Wyświetl Pojedyńczy Post
  #29  
Nieprzeczytane 31-05-2008, 10:21
hary hary jest offline
Czasem zajrzy
 
Zarejestrowany: Jan 2008
Posty: 93
Domyślnie

"Tiko nie umiesz to się naucz!!!!! ....Może na początek opieka nad dziećmi lub starszymi ,wyjazd za granice ,nie wiem chociażby ta kwiaciarnia -ale to wymaga nakładów."

Małgorzato , moja imienniczko....nie rozumiesz...jeździłam 4 lata do N jako opiekunka...ciężki to chleb, w poniżeniu i tęsknocie. Rekami i nogami będę się bronic, by tam nie wracać. Nauczyłam sie tylko trochę niemieckiego i napatrzyłam, że starość, ta niedołężna, jest okropieństwem, przekleństwem...dlatego tak walczę teraz z oznakami tego u siebie.

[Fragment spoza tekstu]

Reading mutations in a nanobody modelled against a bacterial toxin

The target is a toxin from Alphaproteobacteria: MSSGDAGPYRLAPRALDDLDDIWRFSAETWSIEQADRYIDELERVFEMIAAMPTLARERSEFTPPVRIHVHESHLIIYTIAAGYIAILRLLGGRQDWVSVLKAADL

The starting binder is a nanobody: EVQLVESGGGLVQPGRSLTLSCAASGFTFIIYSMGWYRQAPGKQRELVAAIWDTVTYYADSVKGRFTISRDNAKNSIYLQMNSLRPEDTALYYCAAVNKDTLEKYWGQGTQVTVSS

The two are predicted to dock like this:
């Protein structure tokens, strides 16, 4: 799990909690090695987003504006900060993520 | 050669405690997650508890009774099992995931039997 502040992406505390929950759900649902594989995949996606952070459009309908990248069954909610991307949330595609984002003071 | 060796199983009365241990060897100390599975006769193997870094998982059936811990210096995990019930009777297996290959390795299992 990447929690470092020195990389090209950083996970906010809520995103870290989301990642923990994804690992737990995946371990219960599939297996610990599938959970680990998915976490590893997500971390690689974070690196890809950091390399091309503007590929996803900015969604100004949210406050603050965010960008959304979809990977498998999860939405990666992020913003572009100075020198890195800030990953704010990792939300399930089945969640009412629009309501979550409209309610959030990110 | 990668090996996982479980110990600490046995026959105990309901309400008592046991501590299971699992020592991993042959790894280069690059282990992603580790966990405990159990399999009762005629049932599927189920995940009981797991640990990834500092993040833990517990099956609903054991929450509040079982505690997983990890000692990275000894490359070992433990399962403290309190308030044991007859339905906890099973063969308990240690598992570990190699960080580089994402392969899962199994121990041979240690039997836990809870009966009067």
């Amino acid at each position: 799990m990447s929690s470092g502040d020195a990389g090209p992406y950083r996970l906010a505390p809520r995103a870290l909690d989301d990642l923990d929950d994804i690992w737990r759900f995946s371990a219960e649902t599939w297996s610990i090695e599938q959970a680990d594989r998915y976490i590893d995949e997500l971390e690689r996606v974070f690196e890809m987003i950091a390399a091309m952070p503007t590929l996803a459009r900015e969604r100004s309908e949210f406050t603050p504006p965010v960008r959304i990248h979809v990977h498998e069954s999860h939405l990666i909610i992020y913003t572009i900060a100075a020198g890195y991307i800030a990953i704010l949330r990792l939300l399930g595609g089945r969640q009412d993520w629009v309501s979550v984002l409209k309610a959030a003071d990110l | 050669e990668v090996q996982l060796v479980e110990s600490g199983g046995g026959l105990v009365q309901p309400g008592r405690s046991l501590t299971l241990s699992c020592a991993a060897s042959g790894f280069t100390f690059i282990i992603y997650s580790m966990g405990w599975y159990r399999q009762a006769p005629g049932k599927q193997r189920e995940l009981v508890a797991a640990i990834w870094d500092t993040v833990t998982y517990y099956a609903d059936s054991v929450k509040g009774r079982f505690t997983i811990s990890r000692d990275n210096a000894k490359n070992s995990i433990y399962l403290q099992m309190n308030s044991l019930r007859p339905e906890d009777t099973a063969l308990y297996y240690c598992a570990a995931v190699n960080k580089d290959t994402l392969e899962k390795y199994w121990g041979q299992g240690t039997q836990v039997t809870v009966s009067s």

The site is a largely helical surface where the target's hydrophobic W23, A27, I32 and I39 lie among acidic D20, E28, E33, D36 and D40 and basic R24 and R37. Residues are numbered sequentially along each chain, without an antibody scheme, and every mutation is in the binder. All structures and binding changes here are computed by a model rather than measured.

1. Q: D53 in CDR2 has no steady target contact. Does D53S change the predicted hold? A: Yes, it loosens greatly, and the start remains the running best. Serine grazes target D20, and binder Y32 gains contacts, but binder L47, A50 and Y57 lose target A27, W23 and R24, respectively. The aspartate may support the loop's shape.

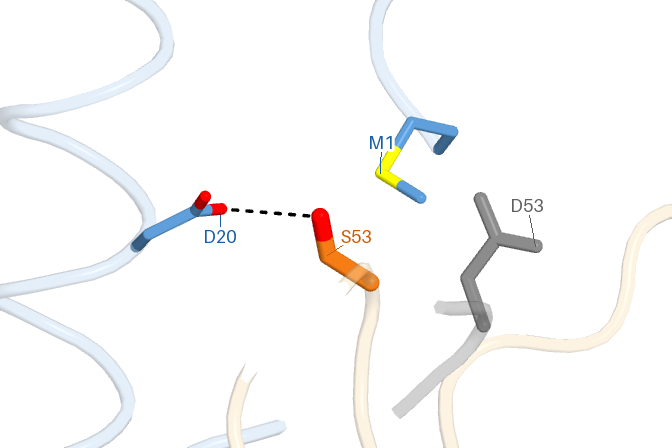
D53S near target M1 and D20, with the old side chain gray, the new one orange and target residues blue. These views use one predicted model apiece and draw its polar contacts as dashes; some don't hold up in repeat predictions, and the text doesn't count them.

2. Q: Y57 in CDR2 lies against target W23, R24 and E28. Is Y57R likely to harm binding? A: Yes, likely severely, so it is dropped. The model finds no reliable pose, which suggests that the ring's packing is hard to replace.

Zrobilam licencjat w wieku 43 lat...Edukacja informatyczna. W wieku 48- nauczylam sie niemieckiego od zera-całkowicie sama bez zadnego kursu..nie sądź, ze mi sie nie chce.. Ja naprawde nie mam juz motywacji, bo tak wiele razy próbowałam od nowa życie układać, Jestem zmęczona....Nie użalam sie , ale kto nie zna wszystkich okoliczności- nie zrozumie. Po prostu w tym wieku -nie chca nas. Nawet na kasjerkę na sezon! Woleli emerytkę, a ja za młoda? bo mi brakuje jeszcze 7 lat do 30-tu? A do biura? Po sześciu latach śmierci zawodowej trzeba było od nowa uczyć sie nawet trzymania długopisu. Może więc za wolna jestem? zbyt wiele przeoczeń?...nie pasuje do mlodego zespołu? ktory szybko, szybko, ale byle jak. Do kliki, która nie dopuści do swego grona nowego, bo może za głośno by sie "dziwił", że oni maja tyle korzyści poza płacowych z tej firmy, która nie jest przecież ich własnością, boją osoby, która coraz bardziej widzi jak to ich "zapracowanie" to czyste pozoranctwo. Typowe. No i w końcu zrobiłam to czego potrzebowali, to teraz won.!! Posprzątałam bałagan, który groził poważnymi kłopotami w razie kontroli, wyprowadziłam na prostą więc do czego im teraz? ...a sio, babo naiwna ze popracujesz spokojnie do emeryturki.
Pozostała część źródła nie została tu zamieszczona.